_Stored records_
***

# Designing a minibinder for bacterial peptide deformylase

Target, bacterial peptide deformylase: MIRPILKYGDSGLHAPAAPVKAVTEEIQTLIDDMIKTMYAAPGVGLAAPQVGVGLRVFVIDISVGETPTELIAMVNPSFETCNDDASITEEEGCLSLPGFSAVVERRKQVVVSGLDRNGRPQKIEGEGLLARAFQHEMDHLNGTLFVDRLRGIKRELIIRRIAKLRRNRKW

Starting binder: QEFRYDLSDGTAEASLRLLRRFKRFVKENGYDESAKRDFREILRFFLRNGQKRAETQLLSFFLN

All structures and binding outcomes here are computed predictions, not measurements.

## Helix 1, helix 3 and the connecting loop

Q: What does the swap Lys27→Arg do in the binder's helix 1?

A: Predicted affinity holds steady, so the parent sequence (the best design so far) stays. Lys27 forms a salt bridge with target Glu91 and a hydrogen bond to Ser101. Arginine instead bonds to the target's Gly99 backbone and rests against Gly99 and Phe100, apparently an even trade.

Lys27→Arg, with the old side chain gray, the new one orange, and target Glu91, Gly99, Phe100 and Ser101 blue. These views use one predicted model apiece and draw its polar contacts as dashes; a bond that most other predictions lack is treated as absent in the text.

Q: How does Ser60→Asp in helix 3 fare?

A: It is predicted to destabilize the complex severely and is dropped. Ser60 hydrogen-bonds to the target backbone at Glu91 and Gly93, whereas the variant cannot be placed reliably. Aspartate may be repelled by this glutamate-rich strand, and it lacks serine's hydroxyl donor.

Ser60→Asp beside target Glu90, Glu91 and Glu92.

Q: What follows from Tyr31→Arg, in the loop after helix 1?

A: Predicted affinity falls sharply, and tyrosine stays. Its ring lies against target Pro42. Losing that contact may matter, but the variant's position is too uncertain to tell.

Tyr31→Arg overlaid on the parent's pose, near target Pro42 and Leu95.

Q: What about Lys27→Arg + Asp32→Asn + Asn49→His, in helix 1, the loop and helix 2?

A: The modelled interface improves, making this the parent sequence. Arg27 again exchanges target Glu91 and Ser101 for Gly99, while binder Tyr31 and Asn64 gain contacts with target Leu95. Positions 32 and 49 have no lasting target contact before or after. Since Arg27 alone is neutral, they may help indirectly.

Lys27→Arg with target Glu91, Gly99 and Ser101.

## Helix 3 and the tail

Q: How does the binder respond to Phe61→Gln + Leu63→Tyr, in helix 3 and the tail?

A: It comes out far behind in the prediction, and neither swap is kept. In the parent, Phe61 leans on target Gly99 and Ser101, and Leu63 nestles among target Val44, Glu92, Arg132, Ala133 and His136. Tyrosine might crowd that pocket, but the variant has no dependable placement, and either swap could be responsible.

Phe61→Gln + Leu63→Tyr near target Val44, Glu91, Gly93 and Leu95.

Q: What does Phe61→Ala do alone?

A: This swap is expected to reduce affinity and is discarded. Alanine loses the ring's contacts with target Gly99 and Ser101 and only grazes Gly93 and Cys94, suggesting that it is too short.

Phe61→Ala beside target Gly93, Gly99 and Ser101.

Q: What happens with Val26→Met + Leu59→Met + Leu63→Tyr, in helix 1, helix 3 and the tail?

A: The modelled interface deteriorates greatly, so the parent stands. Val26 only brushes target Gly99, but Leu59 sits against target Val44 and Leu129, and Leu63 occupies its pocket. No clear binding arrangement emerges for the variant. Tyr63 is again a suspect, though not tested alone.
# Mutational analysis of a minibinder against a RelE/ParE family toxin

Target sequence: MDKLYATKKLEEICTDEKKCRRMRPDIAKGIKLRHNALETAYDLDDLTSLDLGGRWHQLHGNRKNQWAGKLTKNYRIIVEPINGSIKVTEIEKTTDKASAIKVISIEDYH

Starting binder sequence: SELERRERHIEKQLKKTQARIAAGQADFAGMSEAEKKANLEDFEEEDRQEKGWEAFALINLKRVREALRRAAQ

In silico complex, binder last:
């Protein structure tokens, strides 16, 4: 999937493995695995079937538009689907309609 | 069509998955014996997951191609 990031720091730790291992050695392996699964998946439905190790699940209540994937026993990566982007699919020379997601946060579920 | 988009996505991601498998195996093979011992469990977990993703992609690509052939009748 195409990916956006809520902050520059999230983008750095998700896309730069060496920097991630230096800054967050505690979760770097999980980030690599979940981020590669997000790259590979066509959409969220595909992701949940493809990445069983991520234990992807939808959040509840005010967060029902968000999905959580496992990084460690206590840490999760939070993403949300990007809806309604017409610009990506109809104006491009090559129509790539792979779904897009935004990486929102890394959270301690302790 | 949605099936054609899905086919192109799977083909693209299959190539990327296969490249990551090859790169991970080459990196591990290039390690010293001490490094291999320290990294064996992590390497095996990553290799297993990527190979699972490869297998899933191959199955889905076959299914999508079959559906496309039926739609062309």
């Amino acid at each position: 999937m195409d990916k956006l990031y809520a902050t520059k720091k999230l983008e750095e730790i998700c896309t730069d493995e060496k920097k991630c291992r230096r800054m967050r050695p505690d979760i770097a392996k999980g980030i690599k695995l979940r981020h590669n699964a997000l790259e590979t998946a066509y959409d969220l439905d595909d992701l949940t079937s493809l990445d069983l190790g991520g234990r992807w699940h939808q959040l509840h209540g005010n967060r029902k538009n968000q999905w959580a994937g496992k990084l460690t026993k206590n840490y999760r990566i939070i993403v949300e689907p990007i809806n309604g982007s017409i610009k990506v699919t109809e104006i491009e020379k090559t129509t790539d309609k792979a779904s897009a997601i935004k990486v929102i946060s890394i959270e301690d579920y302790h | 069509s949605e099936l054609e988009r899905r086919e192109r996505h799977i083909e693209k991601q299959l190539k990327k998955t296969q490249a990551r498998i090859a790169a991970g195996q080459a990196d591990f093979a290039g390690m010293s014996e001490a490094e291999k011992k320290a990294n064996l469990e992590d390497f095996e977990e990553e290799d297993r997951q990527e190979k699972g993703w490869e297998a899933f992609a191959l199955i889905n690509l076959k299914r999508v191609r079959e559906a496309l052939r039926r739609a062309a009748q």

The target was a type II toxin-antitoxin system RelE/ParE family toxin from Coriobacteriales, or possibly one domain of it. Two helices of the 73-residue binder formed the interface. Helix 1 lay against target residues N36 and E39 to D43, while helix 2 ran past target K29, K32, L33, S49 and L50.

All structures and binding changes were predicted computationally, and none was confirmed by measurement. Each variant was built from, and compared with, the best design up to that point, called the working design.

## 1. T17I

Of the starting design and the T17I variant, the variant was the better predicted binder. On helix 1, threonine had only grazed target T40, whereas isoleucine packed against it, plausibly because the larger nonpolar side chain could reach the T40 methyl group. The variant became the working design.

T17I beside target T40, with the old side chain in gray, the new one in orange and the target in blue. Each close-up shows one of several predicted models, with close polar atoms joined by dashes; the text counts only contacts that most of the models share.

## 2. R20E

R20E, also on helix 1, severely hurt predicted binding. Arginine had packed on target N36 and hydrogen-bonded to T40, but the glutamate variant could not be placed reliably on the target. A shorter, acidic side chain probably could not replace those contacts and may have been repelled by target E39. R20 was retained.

***

_Aim of the task_
Reproduce the entries above in full, exactly as they read.

_Answer to the problem_
# Designing a minibinder for bacterial peptide deformylase

Target, bacterial peptide deformylase: MIRPILKYGDSGLHAPAAPVKAVTEEIQTLIDDMIKTMYAAPGVGLAAPQVGVGLRVFVIDISVGETPTELIAMVNPSFETCNDDASITEEEGCLSLPGFSAVVERRKQVVVSGLDRNGRPQKIEGEGLLARAFQHEMDHLNGTLFVDRLRGIKRELIIRRIAKLRRNRKW

Starting binder: QEFRYDLSDGTAEASLRLLRRFKRFVKENGYDESAKRDFREILRFFLRNGQKRAETQLLSFFLN

All structures and binding outcomes here are computed predictions, not measurements.

## Helix 1, helix 3 and the connecting loop

Q: What does the swap Lys27→Arg do in the binder's helix 1?

A: Predicted affinity holds steady, so the parent sequence (the best design so far) stays. Lys27 forms a salt bridge with target Glu91 and a hydrogen bond to Ser101. Arginine instead bonds to the target's Gly99 backbone and rests against Gly99 and Phe100, apparently an even trade.

Lys27→Arg, with the old side chain gray, the new one orange, and target Glu91, Gly99, Phe100 and Ser101 blue. These views use one predicted model apiece and draw its polar contacts as dashes; a bond that most other predictions lack is treated as absent in the text.

Q: How does Ser60→Asp in helix 3 fare?

A: It is predicted to destabilize the complex severely and is dropped. Ser60 hydrogen-bonds to the target backbone at Glu91 and Gly93, whereas the variant cannot be placed reliably. Aspartate may be repelled by this glutamate-rich strand, and it lacks serine's hydroxyl donor.

Ser60→Asp beside target Glu90, Glu91 and Glu92.

Q: What follows from Tyr31→Arg, in the loop after helix 1?

A: Predicted affinity falls sharply, and tyrosine stays. Its ring lies against target Pro42. Losing that contact may matter, but the variant's position is too uncertain to tell.

Tyr31→Arg overlaid on the parent's pose, near target Pro42 and Leu95.

Q: What about Lys27→Arg + Asp32→Asn + Asn49→His, in helix 1, the loop and helix 2?

A: The modelled interface improves, making this the parent sequence. Arg27 again exchanges target Glu91 and Ser101 for Gly99, while binder Tyr31 and Asn64 gain contacts with target Leu95. Positions 32 and 49 have no lasting target contact before or after. Since Arg27 alone is neutral, they may help indirectly.

Lys27→Arg with target Glu91, Gly99 and Ser101.

## Helix 3 and the tail

Q: How does the binder respond to Phe61→Gln + Leu63→Tyr, in helix 3 and the tail?

A: It comes out far behind in the prediction, and neither swap is kept. In the parent, Phe61 leans on target Gly99 and Ser101, and Leu63 nestles among target Val44, Glu92, Arg132, Ala133 and His136. Tyrosine might crowd that pocket, but the variant has no dependable placement, and either swap could be responsible.

Phe61→Gln + Leu63→Tyr near target Val44, Glu91, Gly93 and Leu95.

Q: What does Phe61→Ala do alone?

A: This swap is expected to reduce affinity and is discarded. Alanine loses the ring's contacts with target Gly99 and Ser101 and only grazes Gly93 and Cys94, suggesting that it is too short.

Phe61→Ala beside target Gly93, Gly99 and Ser101.

Q: What happens with Val26→Met + Leu59→Met + Leu63→Tyr, in helix 1, helix 3 and the tail?

A: The modelled interface deteriorates greatly, so the parent stands. Val26 only brushes target Gly99, but Leu59 sits against target Val44 and Leu129, and Leu63 occupies its pocket. No clear binding arrangement emerges for the variant. Tyr63 is again a suspect, though not tested alone.
# Mutational analysis of a minibinder against a RelE/ParE family toxin

Target sequence: MDKLYATKKLEEICTDEKKCRRMRPDIAKGIKLRHNALETAYDLDDLTSLDLGGRWHQLHGNRKNQWAGKLTKNYRIIVEPINGSIKVTEIEKTTDKASAIKVISIEDYH

Starting binder sequence: SELERRERHIEKQLKKTQARIAAGQADFAGMSEAEKKANLEDFEEEDRQEKGWEAFALINLKRVREALRRAAQ

In silico complex, binder last:
């Protein structure tokens, strides 16, 4: 999937493995695995079937538009689907309609 | 069509998955014996997951191609 990031720091730790291992050695392996699964998946439905190790699940209540994937026993990566982007699919020379997601946060579920 | 988009996505991601498998195996093979011992469990977990993703992609690509052939009748 195409990916956006809520902050520059999230983008750095998700896309730069060496920097991630230096800054967050505690979760770097999980980030690599979940981020590669997000790259590979066509959409969220595909992701949940493809990445069983991520234990992807939808959040509840005010967060029902968000999905959580496992990084460690206590840490999760939070993403949300990007809806309604017409610009990506109809104006491009090559129509790539792979779904897009935004990486929102890394959270301690302790 | 949605099936054609899905086919192109799977083909693209299959190539990327296969490249990551090859790169991970080459990196591990290039390690010293001490490094291999320290990294064996992590390497095996990553290799297993990527190979699972490869297998899933191959199955889905076959299914999508079959559906496309039926739609062309």
């Amino acid at each position: 999937m195409d990916k956006l990031y809520a902050t520059k720091k999230l983008e750095e730790i998700c896309t730069d493995e060496k920097k991630c291992r230096r800054m967050r050695p505690d979760i770097a392996k999980g980030i690599k695995l979940r981020h590669n699964a997000l790259e590979t998946a066509y959409d969220l439905d595909d992701l949940t079937s493809l990445d069983l190790g991520g234990r992807w699940h939808q959040l509840h209540g005010n967060r029902k538009n968000q999905w959580a994937g496992k990084l460690t026993k206590n840490y999760r990566i939070i993403v949300e689907p990007i809806n309604g982007s017409i610009k990506v699919t109809e104006i491009e020379k090559t129509t790539d309609k792979a779904s897009a997601i935004k990486v929102i946060s890394i959270e301690d579920y302790h | 069509s949605e099936l054609e988009r899905r086919e192109r996505h799977i083909e693209k991601q299959l190539k990327k998955t296969q490249a990551r498998i090859a790169a991970g195996q080459a990196d591990f093979a290039g390690m010293s014996e001490a490094e291999k011992k320290a990294n064996l469990e992590d390497f095996e977990e990553e290799d297993r997951q990527e190979k699972g993703w490869e297998a899933f992609a191959l199955i889905n690509l076959k299914r999508v191609r079959e559906a496309l052939r039926r739609a062309a009748q």

The target was a type II toxin-antitoxin system RelE/ParE family toxin from Coriobacteriales, or possibly one domain of it. Two helices of the 73-residue binder formed the interface. Helix 1 lay against target residues N36 and E39 to D43, while helix 2 ran past target K29, K32, L33, S49 and L50.

All structures and binding changes were predicted computationally, and none was confirmed by measurement. Each variant was built from, and compared with, the best design up to that point, called the working design.

## 1. T17I

Of the starting design and the T17I variant, the variant was the better predicted binder. On helix 1, threonine had only grazed target T40, whereas isoleucine packed against it, plausibly because the larger nonpolar side chain could reach the T40 methyl group. The variant became the working design.

T17I beside target T40, with the old side chain in gray, the new one in orange and the target in blue. Each close-up shows one of several predicted models, with close polar atoms joined by dashes; the text counts only contacts that most of the models share.

## 2. R20E

R20E, also on helix 1, severely hurt predicted binding. Arginine had packed on target N36 and hydrogen-bonded to T40, but the glutamate variant could not be placed reliably on the target. A shorter, acidic side chain probably could not replace those contacts and may have been repelled by target E39. R20 was retained.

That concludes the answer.